Главное, пасть не разевай, потопчешь малину.
– Здравствуйте, дорогие дамы, – понеслось над
залом, и передо мной возник толстый смуглый лысоватый мужчина с
глазами-черносливами. – Извините, задержался. Верочка уже показала наши лучшие
модели? Вот!
Жестом фокусника Руфус выкатил стойку, на
которой покачивались вешалки с шубами. Очевидно, большую часть клиентуры
фабрики составляли женщины из России, и Руфус научился почти без акцента
объясняться на моем родном языке.
– Норка! – возвестил хозяин и стал перебирать
манто. – Шиншилла! Леопард!
Нина закинула ногу на ногу.
– Кошка, – равнодушно отметила она, – крыса и…
э… похоже, хомяк. Может, и подойдет кому, но нам надо для горничных. Поэтому
неси настоящий мех!
– Этот не фальшивый, – заморгал Руфус, – и я
не торгую кошатиной! Вы говорите ужасные вещи! В Греции обожают кисок! Мы их…
– Ага, вы их в каждом доме подкармливаете, –
перебила Нина. – Здесь ты не соврал. У вас везде миски с кормом стоят. Да
только куда трупы девать? Я же не сказала, что шкуру с живой Мурки содрали…
Меня не обдуришь. Я своя! Из Флоридоса!
Руфус закатил глаза.
– И как я сразу не понял… Вера, подай
вип-манто.
Продавщица живо поменяла стойки. На мой
взгляд, никакой разницы между увезенными и вновь появившимися шубами не было.
– Норка! Шиншилла! Белый барс! – закатил глаза
Руфус.
Я прикусила губу: и еще мексиканский тушкан.

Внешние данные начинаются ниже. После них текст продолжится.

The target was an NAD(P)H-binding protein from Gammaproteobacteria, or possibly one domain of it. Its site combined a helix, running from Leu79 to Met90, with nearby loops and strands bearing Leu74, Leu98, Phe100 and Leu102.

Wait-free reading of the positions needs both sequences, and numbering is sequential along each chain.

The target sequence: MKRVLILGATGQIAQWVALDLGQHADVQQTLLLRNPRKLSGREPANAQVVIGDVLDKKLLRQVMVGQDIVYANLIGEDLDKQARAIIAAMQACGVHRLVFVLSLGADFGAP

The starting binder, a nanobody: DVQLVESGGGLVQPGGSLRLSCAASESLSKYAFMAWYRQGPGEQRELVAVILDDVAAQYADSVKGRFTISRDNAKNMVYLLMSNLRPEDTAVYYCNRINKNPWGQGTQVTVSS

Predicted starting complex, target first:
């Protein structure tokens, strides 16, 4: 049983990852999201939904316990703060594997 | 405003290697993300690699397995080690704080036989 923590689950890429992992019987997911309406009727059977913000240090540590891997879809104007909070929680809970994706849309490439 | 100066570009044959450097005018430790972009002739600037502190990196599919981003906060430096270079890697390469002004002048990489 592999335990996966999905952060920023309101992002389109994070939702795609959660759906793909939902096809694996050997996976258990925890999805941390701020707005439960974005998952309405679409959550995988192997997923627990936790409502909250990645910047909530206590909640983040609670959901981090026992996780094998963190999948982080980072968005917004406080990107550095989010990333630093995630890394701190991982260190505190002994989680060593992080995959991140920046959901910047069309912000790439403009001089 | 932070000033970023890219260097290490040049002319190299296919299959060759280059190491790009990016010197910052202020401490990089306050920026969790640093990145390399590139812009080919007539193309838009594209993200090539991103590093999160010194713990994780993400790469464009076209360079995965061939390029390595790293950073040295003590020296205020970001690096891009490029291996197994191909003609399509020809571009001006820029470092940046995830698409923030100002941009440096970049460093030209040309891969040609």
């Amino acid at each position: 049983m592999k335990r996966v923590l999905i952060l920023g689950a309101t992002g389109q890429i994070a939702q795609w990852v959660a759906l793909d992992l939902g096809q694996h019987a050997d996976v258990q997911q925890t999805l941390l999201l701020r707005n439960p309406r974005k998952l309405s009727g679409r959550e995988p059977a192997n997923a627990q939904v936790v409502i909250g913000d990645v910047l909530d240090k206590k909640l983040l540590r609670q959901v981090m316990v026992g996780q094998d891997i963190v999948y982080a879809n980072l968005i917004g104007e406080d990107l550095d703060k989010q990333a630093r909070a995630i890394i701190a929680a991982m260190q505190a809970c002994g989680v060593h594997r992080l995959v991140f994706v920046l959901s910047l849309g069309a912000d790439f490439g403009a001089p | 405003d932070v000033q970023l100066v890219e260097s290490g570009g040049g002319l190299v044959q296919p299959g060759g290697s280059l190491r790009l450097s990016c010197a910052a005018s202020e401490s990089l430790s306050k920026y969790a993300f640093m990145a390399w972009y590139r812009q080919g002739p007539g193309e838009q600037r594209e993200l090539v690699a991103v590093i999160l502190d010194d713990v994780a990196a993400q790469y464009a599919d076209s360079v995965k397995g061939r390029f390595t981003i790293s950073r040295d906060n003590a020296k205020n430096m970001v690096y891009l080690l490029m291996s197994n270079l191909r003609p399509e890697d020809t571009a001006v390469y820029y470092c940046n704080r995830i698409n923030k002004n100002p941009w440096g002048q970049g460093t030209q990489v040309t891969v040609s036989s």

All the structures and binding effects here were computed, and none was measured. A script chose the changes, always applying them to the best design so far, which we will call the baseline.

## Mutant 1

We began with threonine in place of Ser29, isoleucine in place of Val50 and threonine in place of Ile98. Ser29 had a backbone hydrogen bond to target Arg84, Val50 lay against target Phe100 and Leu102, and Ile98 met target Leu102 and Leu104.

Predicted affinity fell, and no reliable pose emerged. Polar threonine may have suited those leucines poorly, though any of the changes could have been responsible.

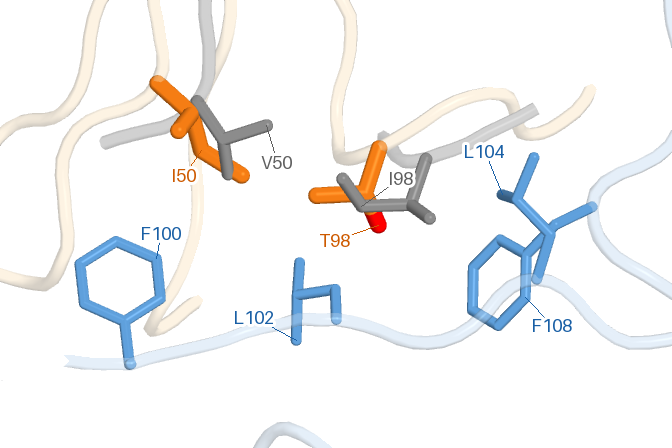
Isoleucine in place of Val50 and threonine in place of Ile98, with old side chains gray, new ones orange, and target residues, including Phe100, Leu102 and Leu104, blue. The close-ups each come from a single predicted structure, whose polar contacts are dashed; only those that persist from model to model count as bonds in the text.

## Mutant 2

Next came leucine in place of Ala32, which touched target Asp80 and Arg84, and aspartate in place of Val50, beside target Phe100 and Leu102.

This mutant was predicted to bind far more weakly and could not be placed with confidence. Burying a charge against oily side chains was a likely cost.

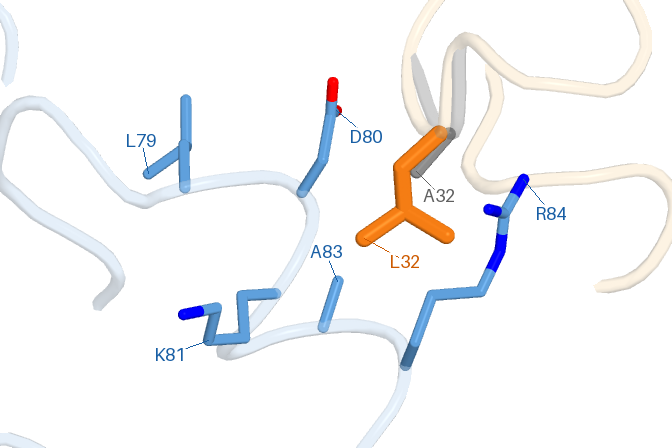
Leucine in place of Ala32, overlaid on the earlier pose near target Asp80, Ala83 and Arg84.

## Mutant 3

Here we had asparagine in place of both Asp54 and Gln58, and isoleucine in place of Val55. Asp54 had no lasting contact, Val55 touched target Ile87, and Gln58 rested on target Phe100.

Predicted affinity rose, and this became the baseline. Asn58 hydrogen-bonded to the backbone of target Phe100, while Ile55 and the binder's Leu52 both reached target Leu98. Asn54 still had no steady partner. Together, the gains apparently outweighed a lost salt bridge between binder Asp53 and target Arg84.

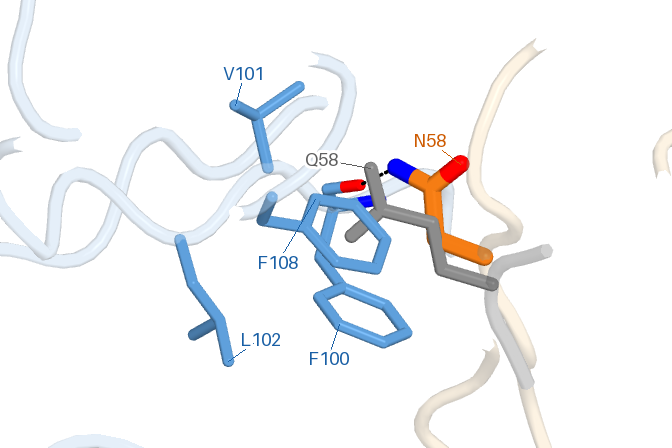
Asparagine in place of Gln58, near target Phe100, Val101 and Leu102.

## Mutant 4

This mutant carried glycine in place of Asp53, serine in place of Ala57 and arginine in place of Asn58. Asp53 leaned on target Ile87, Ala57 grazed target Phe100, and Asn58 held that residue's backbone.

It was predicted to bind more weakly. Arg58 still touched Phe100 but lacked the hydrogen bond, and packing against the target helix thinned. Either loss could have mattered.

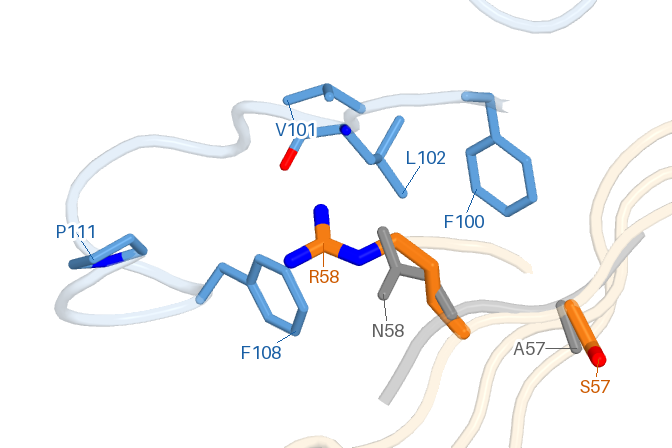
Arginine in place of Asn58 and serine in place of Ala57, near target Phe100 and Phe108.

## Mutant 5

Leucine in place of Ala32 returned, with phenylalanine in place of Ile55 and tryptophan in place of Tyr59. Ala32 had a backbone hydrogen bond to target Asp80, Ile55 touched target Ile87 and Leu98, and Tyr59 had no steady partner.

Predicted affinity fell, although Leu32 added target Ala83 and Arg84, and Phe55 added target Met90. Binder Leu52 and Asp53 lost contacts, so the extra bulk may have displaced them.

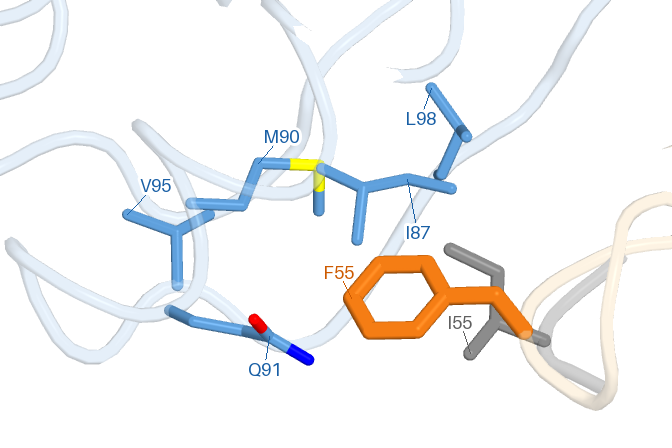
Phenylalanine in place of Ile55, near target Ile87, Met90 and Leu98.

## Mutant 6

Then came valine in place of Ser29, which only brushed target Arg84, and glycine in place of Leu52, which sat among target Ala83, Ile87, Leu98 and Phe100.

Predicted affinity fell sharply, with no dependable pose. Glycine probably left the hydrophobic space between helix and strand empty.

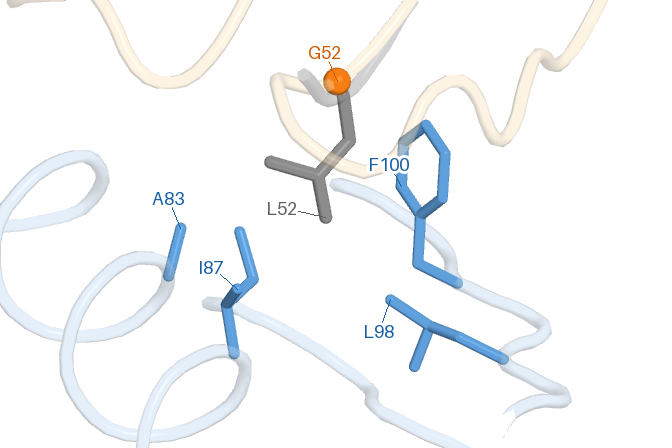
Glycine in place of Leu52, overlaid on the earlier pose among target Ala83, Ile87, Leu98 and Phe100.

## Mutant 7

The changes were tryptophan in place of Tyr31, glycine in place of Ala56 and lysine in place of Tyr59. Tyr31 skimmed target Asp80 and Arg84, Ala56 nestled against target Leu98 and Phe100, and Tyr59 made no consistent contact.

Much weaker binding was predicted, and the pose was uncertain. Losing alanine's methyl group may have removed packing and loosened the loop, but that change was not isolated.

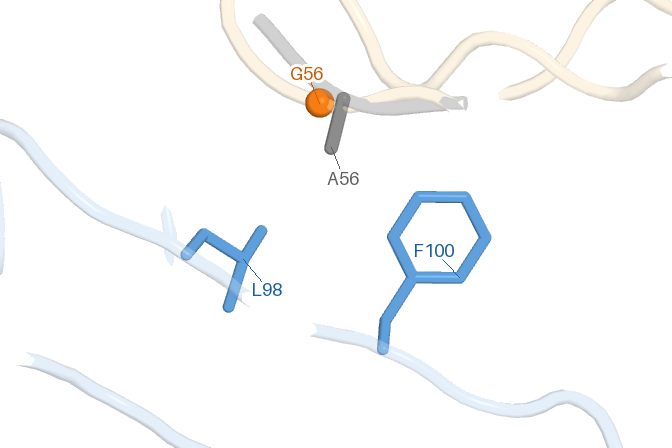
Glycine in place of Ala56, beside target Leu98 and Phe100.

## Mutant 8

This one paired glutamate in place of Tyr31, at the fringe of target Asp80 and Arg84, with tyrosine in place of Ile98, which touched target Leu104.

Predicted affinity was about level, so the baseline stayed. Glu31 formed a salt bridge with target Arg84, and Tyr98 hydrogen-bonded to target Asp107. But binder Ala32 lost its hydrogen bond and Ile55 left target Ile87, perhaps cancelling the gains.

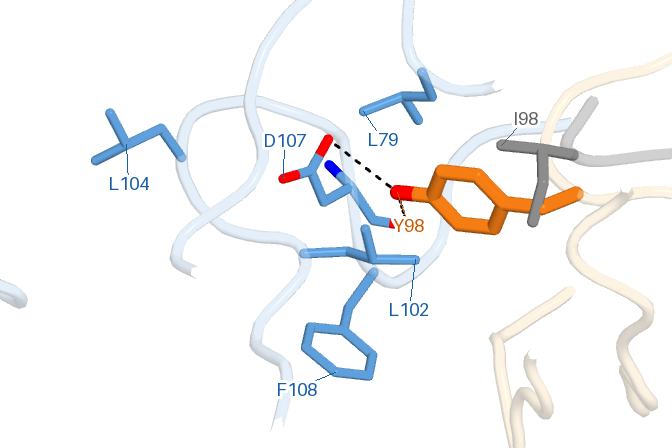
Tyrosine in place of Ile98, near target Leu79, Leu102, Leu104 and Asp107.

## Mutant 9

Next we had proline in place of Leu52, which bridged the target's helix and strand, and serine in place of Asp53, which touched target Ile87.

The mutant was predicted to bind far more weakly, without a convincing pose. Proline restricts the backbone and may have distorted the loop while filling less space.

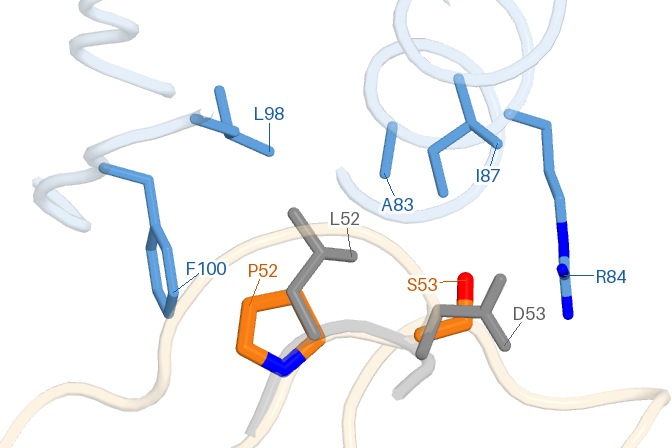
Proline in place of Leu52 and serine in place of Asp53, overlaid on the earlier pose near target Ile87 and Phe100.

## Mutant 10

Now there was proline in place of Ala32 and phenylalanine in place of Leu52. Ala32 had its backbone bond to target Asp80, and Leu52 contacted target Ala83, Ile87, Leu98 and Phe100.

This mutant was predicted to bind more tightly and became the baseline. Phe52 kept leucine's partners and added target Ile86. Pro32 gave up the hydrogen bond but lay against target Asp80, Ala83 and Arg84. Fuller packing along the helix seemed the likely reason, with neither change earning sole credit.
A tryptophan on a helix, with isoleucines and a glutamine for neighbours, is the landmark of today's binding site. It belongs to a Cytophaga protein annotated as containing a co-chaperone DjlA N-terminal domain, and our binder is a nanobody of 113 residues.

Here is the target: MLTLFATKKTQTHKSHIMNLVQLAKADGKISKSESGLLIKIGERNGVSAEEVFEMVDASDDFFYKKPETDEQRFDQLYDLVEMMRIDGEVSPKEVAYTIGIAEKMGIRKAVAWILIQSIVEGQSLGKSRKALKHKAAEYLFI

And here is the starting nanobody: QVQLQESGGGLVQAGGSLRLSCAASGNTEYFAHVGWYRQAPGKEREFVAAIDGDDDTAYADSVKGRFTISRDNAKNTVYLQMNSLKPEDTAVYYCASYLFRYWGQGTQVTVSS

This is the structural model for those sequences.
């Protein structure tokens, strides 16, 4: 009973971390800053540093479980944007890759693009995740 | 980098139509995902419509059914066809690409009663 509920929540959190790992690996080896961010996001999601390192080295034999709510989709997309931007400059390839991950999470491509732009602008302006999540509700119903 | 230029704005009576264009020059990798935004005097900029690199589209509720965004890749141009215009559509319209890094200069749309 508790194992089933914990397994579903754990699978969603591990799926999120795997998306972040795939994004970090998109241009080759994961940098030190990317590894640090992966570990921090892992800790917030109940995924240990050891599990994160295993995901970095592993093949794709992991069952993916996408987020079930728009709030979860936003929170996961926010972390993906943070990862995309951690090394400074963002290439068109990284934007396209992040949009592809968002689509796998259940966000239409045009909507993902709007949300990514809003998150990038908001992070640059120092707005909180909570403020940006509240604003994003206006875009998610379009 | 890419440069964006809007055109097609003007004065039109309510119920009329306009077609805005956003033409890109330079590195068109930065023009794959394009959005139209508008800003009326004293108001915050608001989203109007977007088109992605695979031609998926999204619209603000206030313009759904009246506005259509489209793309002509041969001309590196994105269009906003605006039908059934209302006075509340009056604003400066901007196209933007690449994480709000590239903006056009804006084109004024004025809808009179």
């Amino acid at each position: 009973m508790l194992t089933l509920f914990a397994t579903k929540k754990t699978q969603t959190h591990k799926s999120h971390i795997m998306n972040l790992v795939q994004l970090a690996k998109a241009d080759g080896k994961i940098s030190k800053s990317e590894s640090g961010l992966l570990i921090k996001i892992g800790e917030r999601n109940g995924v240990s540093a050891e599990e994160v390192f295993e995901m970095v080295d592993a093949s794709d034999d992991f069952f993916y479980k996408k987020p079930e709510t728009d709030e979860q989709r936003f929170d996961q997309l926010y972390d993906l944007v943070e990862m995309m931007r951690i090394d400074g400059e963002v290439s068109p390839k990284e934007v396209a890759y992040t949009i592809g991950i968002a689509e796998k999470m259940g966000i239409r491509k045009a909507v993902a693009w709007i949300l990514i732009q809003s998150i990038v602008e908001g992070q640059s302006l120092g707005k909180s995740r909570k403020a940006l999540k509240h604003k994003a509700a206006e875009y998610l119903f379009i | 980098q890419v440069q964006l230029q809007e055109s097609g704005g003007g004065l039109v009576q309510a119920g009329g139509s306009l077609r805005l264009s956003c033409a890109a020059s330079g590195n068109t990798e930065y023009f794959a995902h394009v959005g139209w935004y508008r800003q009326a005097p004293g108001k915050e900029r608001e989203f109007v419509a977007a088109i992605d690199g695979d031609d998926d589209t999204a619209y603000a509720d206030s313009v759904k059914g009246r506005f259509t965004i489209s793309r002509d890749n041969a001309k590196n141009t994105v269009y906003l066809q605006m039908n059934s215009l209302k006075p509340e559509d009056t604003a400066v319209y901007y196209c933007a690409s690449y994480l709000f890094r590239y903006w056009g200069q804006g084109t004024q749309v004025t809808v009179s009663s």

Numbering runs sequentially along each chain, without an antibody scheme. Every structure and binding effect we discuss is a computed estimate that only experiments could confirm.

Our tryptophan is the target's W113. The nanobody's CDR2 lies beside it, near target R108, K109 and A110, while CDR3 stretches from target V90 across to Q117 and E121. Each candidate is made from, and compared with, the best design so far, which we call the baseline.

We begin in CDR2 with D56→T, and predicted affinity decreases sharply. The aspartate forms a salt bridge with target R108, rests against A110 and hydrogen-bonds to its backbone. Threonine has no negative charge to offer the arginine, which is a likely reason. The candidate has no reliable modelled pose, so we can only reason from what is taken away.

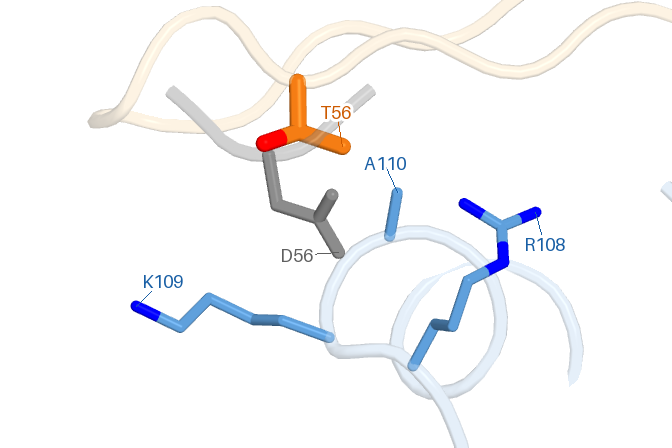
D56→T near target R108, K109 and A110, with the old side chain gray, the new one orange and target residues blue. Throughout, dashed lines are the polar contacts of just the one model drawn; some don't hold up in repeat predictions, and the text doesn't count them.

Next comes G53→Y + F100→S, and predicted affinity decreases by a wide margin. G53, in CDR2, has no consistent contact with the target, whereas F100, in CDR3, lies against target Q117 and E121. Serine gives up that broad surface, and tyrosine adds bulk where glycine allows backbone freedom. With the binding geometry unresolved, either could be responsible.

Надеюсь, Нина слышала о таком звере? В конце концов, она же могла видеть фильм
про двенадцать стульев.
– Я уже сказала: не хотим ерунду из
лабораторных мышей, – ледяным голосом заявила Нина. – Вставай, мама, поедем на
соседнюю фабрику.
– Зачем нервничать? – заулыбался Руфус. –
Покажу эксклюзивный мех. Вера, неси шубы, которые я для своих дочерей приготовил.